■ Work required: Nothing outside the range below should be printed. Output exactly the lines from the line with "The p.Phe51Gln substitution" to the line with "Is binding tighter", both included.

·····

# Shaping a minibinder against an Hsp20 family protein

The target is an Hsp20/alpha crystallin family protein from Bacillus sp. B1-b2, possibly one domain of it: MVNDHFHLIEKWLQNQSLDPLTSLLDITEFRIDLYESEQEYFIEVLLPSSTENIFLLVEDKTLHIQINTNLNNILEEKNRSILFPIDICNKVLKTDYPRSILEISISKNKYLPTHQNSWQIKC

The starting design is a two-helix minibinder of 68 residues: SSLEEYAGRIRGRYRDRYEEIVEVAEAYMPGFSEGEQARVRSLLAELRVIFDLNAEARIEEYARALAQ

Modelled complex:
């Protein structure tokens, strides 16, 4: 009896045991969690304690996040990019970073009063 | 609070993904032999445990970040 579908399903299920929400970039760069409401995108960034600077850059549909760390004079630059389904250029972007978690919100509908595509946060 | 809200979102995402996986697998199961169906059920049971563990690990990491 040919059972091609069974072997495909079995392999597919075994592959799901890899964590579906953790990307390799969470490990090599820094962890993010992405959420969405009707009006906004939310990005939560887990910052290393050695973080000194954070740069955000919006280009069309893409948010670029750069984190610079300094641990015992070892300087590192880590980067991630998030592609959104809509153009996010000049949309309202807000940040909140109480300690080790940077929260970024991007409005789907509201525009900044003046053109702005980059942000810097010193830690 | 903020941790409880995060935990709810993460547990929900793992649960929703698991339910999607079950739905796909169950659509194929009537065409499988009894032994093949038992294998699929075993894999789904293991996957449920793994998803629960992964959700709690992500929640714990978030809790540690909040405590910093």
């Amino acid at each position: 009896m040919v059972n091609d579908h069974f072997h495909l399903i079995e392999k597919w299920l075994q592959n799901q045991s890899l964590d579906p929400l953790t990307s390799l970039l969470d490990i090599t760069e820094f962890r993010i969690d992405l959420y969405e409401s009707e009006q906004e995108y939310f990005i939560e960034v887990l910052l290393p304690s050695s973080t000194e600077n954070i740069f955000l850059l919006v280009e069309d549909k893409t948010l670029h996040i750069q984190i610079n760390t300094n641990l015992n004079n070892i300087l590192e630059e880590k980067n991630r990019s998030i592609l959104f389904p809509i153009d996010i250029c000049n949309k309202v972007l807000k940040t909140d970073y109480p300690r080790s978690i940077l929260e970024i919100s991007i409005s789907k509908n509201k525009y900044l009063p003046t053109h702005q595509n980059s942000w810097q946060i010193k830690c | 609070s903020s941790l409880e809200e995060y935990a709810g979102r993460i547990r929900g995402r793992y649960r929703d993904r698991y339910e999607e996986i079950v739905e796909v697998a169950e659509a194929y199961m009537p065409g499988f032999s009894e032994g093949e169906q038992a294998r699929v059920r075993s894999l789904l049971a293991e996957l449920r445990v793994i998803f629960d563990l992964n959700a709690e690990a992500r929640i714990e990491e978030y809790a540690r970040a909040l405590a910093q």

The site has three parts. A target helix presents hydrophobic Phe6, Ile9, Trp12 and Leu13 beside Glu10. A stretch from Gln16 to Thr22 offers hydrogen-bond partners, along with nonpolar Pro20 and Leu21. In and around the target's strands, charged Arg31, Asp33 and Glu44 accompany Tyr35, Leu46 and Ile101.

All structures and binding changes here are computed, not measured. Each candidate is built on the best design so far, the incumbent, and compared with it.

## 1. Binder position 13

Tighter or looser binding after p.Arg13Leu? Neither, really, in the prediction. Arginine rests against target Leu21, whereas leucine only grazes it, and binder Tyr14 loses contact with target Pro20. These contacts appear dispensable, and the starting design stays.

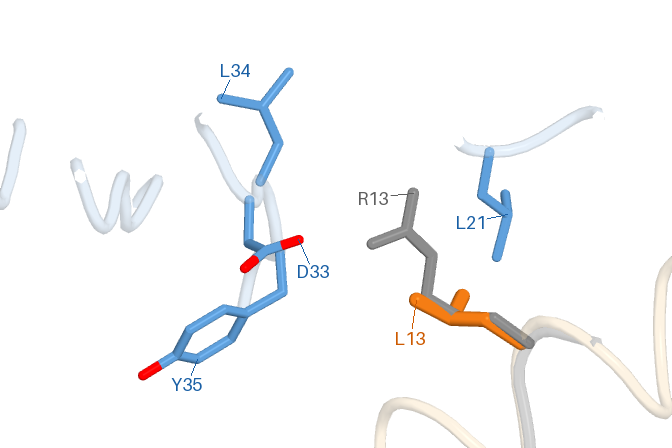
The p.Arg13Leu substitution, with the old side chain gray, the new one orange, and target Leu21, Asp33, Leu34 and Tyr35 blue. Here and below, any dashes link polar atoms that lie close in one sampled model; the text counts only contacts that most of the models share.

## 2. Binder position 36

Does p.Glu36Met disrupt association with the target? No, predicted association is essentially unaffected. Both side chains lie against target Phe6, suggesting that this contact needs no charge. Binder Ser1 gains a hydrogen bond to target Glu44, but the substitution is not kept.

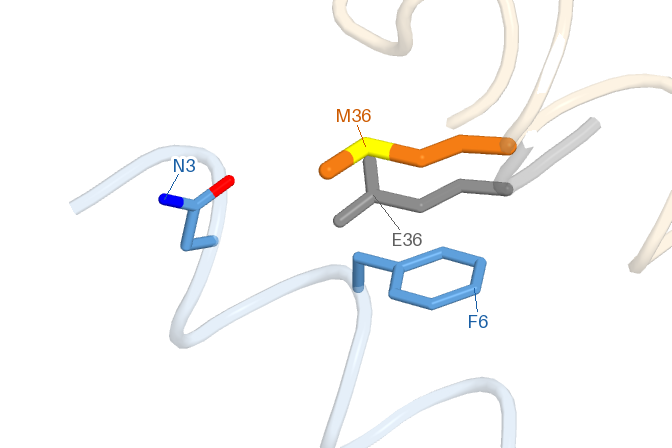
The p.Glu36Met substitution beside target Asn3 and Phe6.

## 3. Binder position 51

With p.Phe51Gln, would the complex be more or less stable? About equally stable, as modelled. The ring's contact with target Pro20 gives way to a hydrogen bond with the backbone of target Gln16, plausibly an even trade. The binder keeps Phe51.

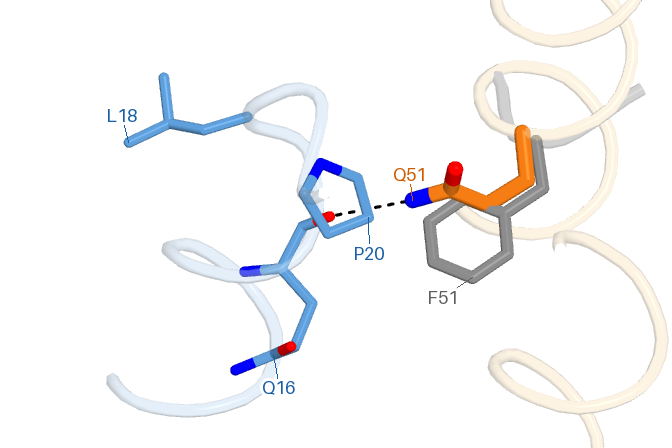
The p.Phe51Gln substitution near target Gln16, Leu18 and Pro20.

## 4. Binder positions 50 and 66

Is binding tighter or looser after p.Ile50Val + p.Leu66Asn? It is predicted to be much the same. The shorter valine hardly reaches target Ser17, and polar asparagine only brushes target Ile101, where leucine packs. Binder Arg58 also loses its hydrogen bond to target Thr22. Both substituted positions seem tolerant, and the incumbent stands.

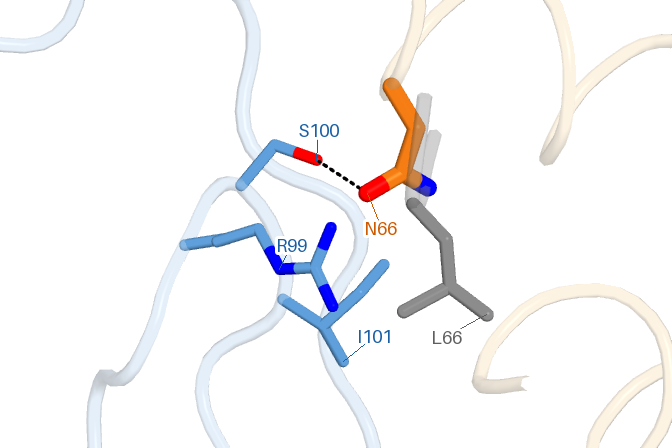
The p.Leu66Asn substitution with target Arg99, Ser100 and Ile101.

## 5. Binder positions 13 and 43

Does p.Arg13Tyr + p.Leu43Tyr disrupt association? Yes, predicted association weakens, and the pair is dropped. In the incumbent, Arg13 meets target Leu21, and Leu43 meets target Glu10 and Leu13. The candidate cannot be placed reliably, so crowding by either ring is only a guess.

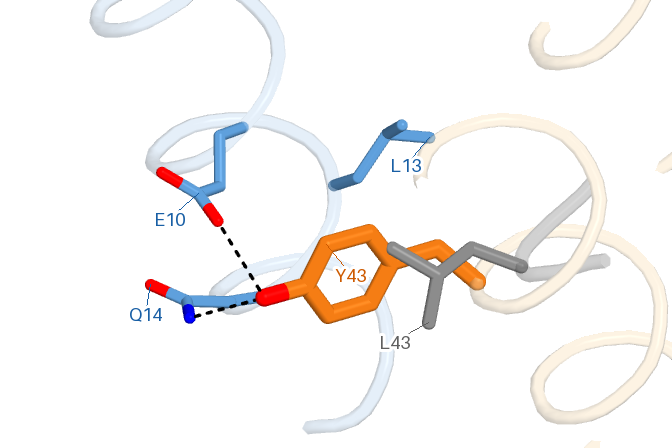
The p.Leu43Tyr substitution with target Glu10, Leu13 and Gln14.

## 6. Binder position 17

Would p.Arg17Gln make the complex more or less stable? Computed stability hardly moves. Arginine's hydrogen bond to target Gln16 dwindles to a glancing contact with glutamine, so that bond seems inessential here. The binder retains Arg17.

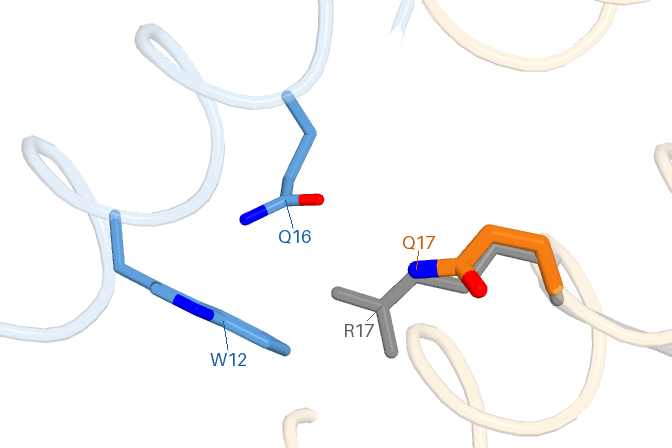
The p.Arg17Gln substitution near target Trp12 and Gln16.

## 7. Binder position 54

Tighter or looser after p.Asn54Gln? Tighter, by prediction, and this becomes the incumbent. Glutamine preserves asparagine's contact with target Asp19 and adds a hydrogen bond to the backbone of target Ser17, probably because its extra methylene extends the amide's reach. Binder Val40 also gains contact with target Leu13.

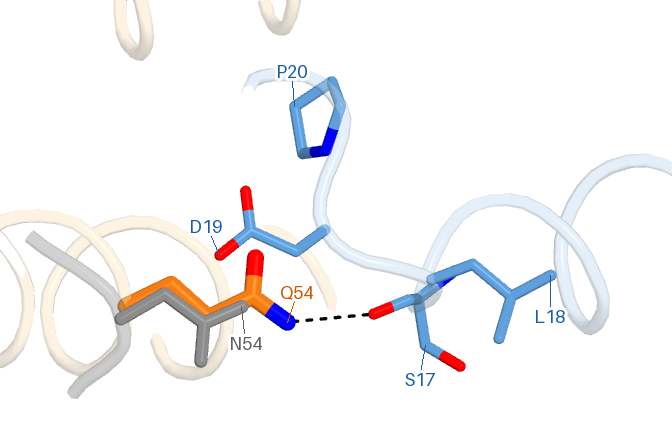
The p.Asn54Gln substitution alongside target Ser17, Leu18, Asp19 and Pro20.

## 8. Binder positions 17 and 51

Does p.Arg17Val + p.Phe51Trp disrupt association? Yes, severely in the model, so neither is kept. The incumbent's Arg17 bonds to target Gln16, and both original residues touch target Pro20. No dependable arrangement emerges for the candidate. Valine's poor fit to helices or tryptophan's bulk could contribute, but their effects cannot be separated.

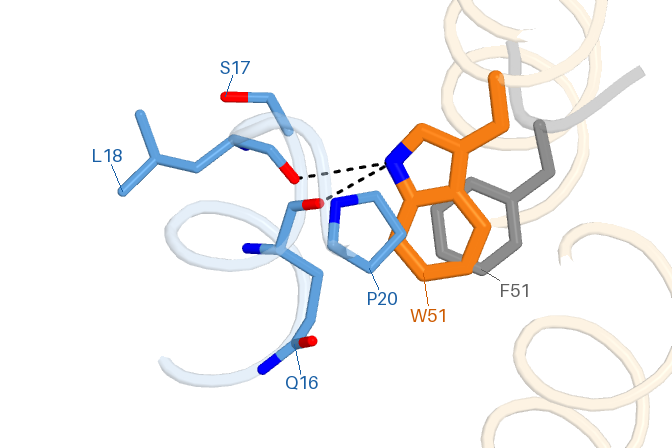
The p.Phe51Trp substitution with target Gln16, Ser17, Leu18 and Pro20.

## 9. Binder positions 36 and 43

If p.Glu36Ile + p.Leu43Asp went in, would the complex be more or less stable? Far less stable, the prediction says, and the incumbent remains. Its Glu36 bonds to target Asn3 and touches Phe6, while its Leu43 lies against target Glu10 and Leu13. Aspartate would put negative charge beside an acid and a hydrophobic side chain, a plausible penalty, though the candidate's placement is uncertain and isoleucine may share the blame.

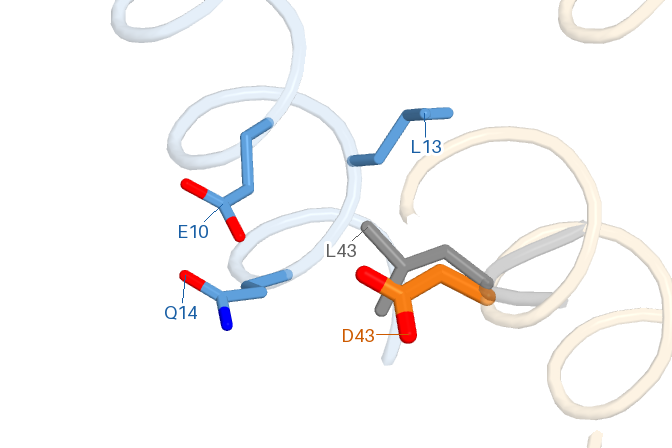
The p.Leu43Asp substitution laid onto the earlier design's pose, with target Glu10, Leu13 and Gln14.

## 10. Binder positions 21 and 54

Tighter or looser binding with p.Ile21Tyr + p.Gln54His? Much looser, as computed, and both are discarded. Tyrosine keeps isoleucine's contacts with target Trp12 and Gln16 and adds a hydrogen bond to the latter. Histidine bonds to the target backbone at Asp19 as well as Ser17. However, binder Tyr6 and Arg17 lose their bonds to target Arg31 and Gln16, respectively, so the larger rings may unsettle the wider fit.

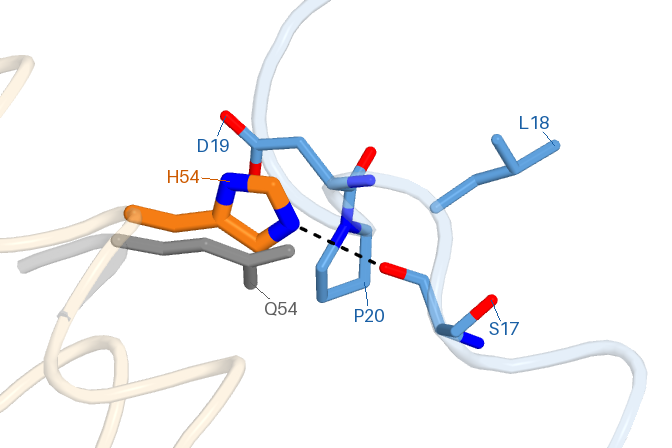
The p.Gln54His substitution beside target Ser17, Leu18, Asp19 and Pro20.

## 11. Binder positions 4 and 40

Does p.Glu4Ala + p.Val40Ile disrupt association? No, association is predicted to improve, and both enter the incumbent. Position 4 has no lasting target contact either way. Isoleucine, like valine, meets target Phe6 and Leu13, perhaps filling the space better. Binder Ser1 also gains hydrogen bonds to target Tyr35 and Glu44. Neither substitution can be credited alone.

·····

■ Expected answer:
The p.Phe51Gln substitution near target Gln16, Leu18 and Pro20.

## 4. Binder positions 50 and 66

Is binding tighter or looser after p.Ile50Val + p.Leu66Asn? It is predicted to be much the same. The shorter valine hardly reaches target Ser17, and polar asparagine only brushes target Ile101, where leucine packs. Binder Arg58 also loses its hydrogen bond to target Thr22. Both substituted positions seem tolerant, and the incumbent stands.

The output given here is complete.